[Collected data entries]
********

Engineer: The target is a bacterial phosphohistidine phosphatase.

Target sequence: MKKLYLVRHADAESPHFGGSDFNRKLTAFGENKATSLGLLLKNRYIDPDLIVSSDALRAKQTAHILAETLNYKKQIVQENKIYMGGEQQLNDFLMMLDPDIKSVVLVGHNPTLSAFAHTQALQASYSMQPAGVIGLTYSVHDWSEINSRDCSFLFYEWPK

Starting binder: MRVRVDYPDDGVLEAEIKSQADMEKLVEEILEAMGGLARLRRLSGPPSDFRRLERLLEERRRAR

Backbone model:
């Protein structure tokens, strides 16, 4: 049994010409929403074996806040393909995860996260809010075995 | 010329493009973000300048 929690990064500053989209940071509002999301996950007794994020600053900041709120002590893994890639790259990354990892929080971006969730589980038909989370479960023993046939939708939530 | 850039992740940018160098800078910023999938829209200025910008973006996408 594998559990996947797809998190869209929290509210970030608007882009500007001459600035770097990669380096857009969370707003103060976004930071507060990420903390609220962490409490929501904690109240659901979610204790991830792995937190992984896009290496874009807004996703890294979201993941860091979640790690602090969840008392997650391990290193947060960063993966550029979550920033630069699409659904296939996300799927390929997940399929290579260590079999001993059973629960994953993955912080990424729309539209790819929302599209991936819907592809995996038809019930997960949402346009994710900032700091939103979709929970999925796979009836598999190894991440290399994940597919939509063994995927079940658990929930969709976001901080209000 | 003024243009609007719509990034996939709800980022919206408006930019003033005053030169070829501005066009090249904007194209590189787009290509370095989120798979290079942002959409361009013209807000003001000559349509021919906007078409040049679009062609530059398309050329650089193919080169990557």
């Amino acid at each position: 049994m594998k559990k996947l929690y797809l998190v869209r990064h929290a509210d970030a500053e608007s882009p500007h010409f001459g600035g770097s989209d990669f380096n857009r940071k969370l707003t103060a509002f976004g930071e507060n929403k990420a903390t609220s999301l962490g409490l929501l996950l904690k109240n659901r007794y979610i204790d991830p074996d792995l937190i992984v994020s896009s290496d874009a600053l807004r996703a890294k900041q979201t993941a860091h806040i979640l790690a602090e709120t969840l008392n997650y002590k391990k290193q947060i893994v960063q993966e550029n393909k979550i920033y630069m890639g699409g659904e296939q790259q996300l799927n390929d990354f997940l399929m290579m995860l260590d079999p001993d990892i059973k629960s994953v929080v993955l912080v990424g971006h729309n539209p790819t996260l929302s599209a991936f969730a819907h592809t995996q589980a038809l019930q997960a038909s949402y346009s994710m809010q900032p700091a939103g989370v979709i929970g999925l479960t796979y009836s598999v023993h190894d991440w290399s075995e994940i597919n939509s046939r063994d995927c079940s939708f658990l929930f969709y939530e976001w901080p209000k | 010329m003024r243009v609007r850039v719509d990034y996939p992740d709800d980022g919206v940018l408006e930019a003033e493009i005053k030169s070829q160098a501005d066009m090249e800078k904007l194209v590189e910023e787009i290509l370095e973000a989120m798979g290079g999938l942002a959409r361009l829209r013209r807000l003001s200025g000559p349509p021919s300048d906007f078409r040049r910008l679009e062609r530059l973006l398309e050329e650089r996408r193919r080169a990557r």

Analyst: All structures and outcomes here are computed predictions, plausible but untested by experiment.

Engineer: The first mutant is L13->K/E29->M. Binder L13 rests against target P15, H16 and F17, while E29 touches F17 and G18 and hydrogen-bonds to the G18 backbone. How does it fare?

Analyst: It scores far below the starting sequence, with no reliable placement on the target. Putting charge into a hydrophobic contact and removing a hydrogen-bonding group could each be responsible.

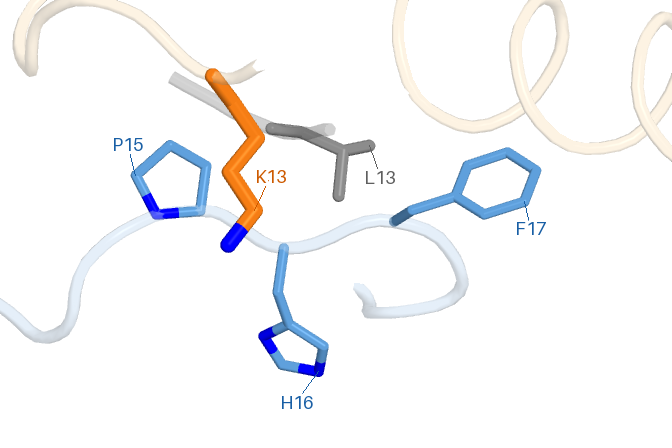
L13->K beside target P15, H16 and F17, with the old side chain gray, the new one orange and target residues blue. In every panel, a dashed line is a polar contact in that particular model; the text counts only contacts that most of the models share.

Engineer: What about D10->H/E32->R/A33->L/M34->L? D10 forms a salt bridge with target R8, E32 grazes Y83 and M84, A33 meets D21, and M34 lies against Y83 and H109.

********

### WHAT YOU HAVE TO DO
Using the records above, say how many lines contain the string "each"; offer no other text.

### RESULT
2